Repeat exactly the lines of the material below that run from the "Valine in place of both" line to the "Valine in place of Glu19" line, including both, and do not carry over any pictures.

********

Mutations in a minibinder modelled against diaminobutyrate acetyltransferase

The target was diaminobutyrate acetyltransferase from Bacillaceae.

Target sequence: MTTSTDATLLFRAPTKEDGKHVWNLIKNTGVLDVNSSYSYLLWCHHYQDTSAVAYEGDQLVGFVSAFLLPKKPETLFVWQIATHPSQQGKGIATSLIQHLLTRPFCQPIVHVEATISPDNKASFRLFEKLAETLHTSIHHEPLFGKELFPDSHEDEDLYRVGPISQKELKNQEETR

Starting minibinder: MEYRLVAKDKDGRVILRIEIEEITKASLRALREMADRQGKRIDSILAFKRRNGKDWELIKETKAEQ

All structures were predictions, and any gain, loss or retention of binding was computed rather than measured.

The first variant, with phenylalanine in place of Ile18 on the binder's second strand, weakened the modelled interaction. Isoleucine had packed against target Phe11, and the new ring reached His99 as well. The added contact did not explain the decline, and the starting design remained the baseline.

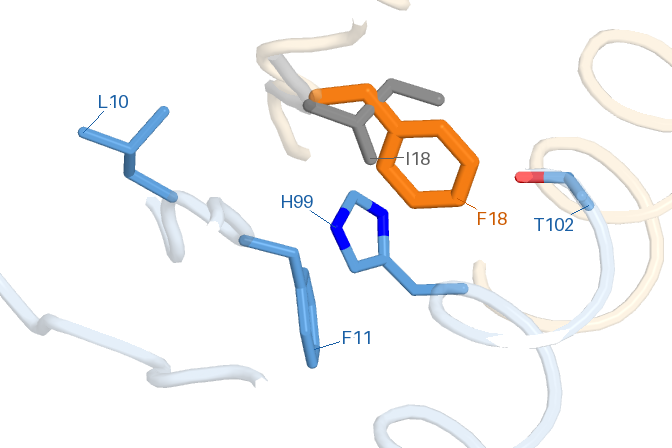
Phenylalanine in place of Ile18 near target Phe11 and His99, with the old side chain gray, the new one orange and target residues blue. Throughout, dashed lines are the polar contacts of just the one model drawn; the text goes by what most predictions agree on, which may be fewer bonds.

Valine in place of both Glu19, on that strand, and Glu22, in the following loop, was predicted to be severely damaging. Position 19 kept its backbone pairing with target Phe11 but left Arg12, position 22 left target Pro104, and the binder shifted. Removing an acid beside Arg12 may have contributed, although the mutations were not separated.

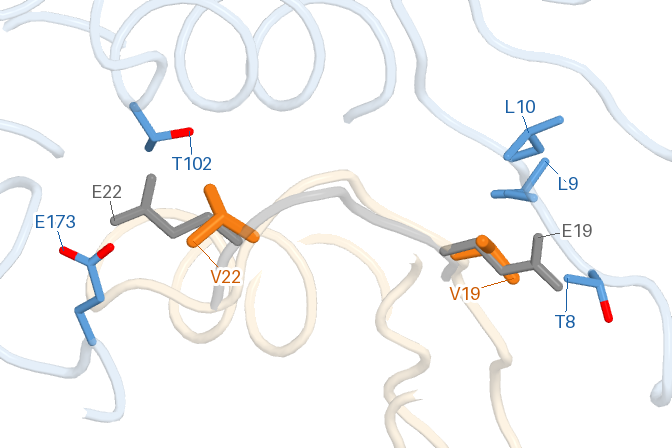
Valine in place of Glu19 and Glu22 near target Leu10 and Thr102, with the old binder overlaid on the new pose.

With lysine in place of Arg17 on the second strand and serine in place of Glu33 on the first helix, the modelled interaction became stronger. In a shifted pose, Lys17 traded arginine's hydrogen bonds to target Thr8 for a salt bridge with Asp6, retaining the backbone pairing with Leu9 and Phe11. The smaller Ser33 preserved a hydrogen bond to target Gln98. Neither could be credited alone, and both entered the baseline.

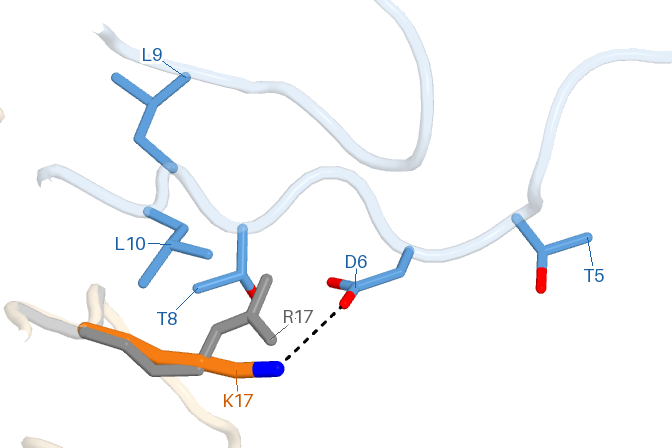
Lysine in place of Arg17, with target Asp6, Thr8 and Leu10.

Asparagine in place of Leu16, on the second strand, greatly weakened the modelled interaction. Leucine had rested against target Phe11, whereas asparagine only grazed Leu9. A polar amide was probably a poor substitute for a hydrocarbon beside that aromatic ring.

********

SOLUTION TO THIS TASK:
Valine in place of both Glu19, on that strand, and Glu22, in the following loop, was predicted to be severely damaging. Position 19 kept its backbone pairing with target Phe11 but left Arg12, position 22 left target Pro104, and the binder shifted. Removing an acid beside Arg12 may have contributed, although the mutations were not separated.

Valine in place of Glu19 and Glu22 near target Leu10 and Thr102, with the old binder overlaid on the new pose.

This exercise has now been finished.